### Exercise aim:
Each line of the listing that includes the string "QVQLVESGGGLVQSGDSLRLSCTASGRTFSIDVMGWYRQAPGKRRELVADILDWGITAYADSVKGRFTISRDNTKDTVYLQMNSLKPEDTAVYYCNAYTDADRAEYWGKGTQVTVSS" is to be identified and copied.

┄┄┄┄┄┄┄┄┄┄┄┄┄┄┄┄┄┄┄┄

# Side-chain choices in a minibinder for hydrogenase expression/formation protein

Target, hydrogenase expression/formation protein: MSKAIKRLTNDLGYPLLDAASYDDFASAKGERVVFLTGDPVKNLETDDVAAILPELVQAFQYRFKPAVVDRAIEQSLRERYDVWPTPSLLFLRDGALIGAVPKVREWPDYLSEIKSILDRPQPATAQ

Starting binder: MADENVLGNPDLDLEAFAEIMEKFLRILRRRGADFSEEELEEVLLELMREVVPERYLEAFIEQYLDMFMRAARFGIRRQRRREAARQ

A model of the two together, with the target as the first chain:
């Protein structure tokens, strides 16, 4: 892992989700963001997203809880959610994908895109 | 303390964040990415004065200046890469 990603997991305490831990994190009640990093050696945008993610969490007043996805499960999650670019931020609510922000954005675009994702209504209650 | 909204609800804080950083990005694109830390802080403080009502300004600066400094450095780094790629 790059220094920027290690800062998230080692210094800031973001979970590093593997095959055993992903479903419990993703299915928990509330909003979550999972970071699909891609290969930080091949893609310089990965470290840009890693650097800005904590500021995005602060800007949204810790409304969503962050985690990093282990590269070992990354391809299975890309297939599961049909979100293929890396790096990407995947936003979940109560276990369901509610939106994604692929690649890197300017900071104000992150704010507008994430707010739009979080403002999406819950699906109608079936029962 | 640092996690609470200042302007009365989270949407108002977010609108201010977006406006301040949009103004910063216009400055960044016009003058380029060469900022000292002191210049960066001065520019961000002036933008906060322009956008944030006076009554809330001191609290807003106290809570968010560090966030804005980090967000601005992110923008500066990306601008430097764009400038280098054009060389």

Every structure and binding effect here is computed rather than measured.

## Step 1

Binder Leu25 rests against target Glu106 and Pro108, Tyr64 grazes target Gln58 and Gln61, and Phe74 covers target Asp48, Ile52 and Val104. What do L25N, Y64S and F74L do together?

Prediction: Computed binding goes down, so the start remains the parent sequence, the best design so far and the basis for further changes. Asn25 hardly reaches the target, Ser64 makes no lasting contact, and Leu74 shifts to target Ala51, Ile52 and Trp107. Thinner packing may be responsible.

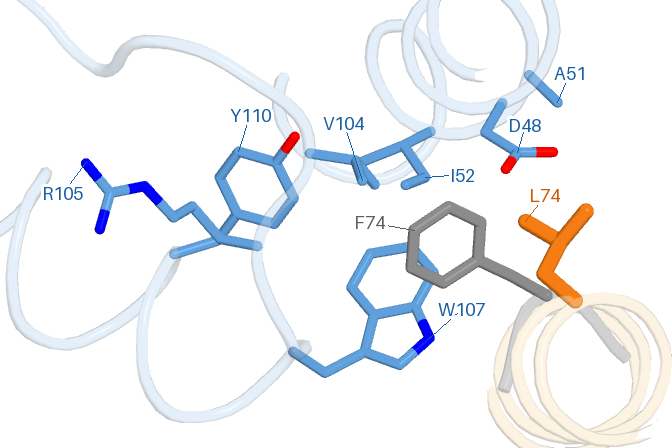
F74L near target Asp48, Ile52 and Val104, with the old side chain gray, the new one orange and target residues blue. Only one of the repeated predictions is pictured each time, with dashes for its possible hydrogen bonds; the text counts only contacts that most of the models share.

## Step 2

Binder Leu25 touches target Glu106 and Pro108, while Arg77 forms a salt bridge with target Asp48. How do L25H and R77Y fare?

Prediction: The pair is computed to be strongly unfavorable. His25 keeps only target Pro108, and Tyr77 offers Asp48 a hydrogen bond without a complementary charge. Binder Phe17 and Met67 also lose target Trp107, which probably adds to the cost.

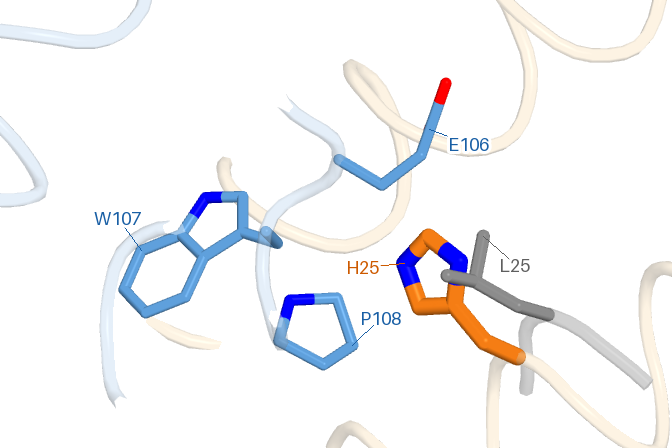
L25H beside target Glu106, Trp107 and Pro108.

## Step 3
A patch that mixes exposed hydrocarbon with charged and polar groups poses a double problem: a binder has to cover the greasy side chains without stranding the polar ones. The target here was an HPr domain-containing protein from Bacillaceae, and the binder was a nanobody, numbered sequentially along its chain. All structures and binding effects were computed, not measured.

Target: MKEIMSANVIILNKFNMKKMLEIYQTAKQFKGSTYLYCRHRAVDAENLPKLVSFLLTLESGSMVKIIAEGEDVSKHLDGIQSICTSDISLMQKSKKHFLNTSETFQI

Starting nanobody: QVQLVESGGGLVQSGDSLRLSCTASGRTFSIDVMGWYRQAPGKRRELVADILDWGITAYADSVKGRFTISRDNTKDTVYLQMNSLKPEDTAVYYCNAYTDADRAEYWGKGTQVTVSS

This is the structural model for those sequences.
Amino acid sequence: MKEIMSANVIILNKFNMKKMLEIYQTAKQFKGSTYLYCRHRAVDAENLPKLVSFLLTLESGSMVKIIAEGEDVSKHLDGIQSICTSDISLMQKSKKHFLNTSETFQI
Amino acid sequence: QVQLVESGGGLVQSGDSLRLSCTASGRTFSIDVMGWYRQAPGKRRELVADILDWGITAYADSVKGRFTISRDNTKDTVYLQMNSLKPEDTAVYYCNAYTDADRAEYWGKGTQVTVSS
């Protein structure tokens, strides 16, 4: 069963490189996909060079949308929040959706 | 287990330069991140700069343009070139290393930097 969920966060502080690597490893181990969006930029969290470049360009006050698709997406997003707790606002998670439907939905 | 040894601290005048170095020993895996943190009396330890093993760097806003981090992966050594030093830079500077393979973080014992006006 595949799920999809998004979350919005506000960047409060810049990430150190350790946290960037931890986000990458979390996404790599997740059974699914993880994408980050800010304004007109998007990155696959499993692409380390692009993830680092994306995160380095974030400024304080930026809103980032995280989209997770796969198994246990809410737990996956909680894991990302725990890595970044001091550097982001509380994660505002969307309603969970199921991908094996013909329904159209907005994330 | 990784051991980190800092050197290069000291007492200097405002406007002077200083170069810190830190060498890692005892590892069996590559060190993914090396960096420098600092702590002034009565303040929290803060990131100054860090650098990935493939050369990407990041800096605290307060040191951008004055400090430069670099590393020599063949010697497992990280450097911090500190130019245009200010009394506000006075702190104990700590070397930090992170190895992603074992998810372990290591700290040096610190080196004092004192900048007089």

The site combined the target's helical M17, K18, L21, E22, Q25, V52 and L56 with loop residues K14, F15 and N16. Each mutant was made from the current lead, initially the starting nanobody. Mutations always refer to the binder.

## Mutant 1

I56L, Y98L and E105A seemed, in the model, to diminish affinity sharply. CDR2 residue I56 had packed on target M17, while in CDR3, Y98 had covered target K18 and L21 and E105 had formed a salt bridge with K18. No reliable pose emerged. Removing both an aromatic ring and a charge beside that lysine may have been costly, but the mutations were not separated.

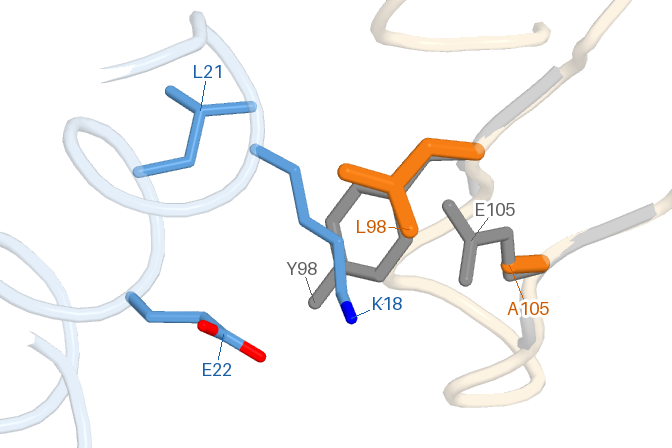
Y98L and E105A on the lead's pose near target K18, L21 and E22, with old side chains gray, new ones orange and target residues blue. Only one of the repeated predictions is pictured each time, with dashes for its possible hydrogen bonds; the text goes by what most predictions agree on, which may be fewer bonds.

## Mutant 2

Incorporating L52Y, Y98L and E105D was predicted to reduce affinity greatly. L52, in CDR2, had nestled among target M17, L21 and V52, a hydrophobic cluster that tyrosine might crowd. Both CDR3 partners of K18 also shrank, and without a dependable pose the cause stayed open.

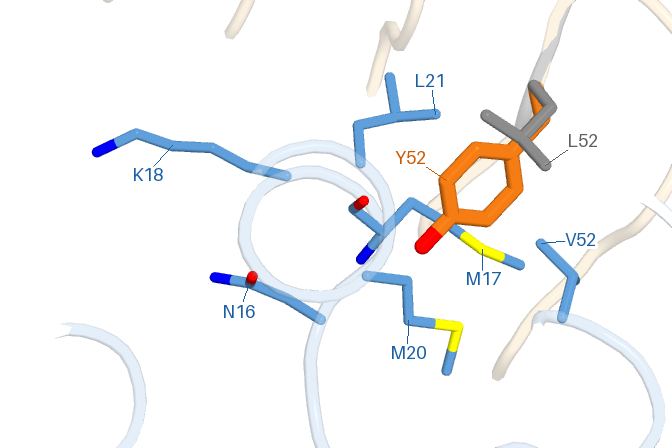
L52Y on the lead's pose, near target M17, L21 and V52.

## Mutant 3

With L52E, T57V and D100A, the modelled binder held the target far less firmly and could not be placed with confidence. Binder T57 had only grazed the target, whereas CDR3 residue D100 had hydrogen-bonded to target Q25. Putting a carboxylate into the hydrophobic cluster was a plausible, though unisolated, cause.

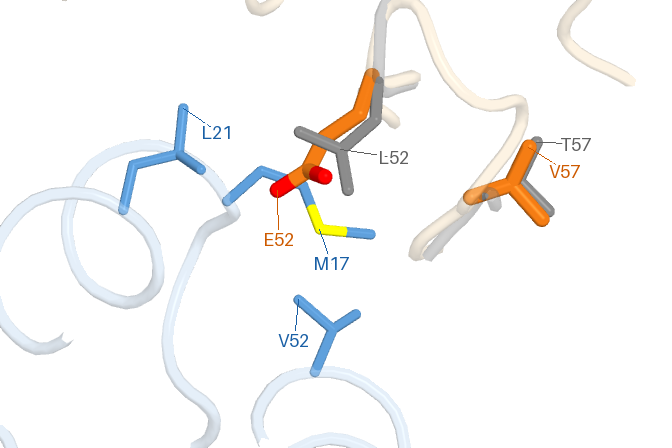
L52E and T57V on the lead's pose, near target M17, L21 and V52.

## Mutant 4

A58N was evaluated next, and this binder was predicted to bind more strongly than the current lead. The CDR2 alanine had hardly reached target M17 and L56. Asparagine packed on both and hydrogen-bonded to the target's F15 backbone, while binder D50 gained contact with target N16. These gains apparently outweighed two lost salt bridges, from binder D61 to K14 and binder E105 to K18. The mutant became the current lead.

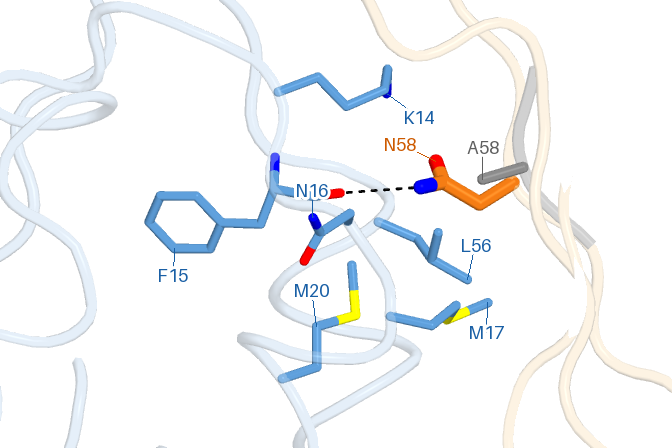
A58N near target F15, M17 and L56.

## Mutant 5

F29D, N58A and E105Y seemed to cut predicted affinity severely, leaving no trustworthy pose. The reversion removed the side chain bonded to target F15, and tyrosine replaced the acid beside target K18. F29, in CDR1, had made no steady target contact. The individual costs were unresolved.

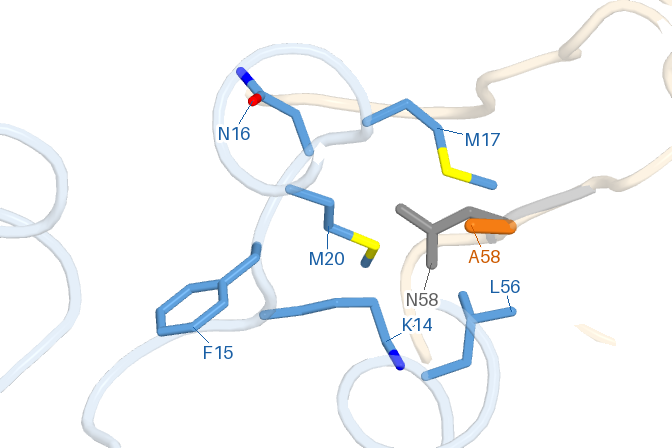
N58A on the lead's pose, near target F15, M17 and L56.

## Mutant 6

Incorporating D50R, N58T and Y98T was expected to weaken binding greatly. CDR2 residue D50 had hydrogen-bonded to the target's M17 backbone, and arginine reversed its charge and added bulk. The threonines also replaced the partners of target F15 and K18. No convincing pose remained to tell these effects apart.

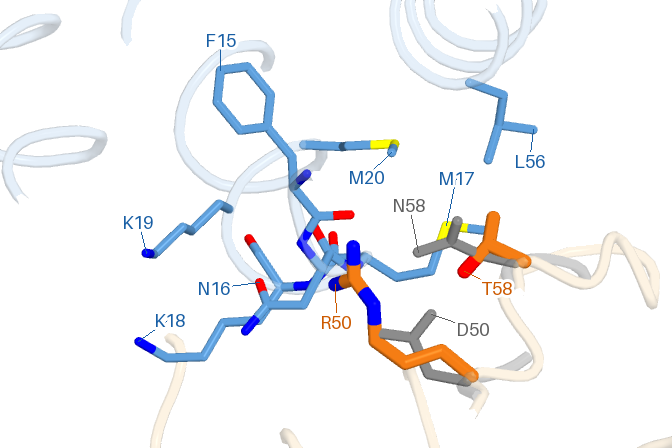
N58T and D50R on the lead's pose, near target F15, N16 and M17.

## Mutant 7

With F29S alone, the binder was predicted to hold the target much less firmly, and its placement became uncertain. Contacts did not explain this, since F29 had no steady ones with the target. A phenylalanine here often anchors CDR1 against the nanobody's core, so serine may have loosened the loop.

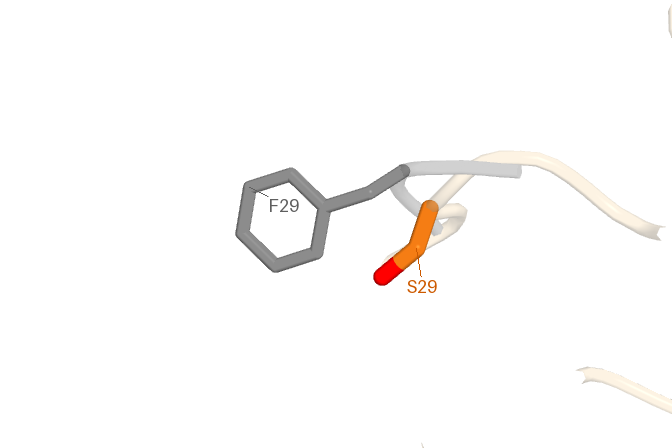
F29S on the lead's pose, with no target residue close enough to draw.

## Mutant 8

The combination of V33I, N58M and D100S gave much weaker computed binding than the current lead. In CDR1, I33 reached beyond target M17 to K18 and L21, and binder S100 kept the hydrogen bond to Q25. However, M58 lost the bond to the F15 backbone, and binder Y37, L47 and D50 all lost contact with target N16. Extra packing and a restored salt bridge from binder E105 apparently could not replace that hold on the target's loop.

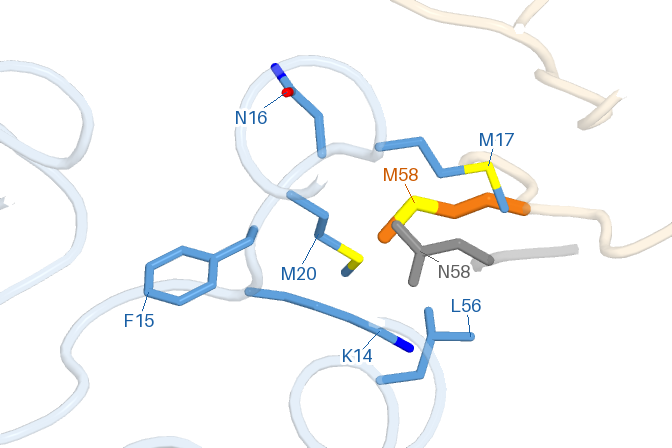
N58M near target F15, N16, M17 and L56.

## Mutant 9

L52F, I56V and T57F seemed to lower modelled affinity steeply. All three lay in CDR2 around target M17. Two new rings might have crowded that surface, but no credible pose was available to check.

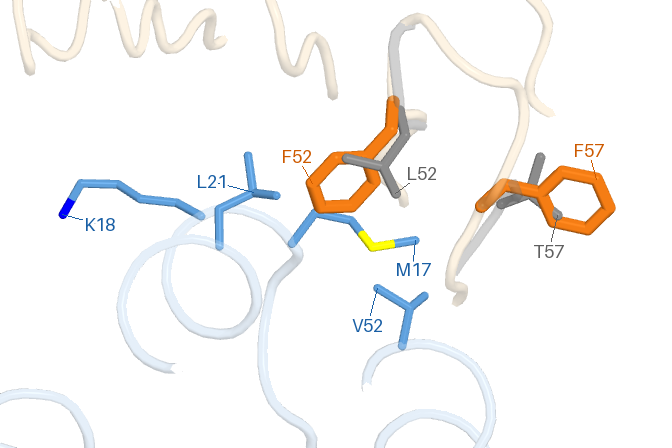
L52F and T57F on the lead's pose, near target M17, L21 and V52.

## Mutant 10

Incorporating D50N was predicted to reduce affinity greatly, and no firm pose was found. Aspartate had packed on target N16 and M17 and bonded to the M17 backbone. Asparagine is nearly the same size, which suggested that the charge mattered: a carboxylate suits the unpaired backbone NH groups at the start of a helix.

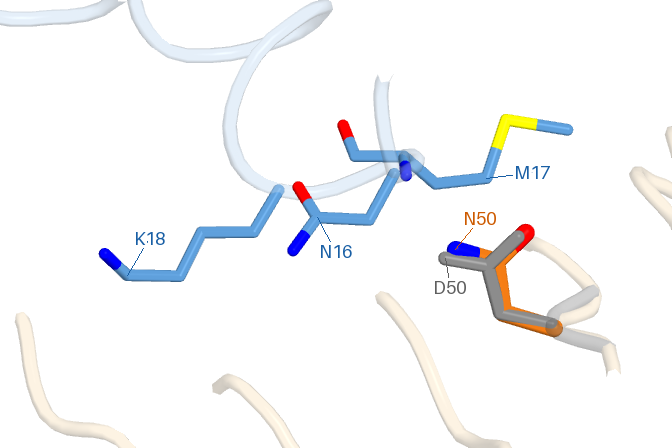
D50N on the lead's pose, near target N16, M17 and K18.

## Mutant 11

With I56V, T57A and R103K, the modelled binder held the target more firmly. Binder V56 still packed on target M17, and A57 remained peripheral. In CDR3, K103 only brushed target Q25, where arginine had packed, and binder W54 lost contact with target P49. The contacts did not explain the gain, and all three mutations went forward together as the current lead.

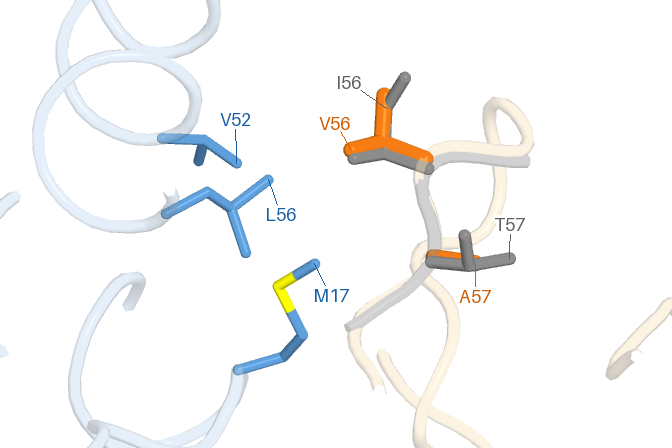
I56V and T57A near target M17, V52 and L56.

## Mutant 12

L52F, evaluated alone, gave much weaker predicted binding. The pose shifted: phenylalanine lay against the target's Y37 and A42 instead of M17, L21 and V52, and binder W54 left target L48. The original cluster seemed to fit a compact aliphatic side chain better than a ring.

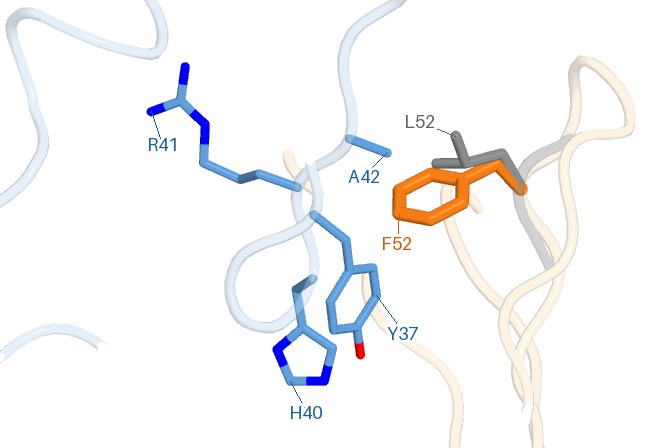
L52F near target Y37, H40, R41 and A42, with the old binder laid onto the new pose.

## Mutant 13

┄┄┄┄┄┄┄┄┄┄┄┄┄┄┄┄┄┄┄┄

### Finished exercise:
Starting nanobody: QVQLVESGGGLVQSGDSLRLSCTASGRTFSIDVMGWYRQAPGKRRELVADILDWGITAYADSVKGRFTISRDNTKDTVYLQMNSLKPEDTAVYYCNAYTDADRAEYWGKGTQVTVSS
Amino acid sequence: QVQLVESGGGLVQSGDSLRLSCTASGRTFSIDVMGWYRQAPGKRRELVADILDWGITAYADSVKGRFTISRDNTKDTVYLQMNSLKPEDTAVYYCNAYTDADRAEYWGKGTQVTVSS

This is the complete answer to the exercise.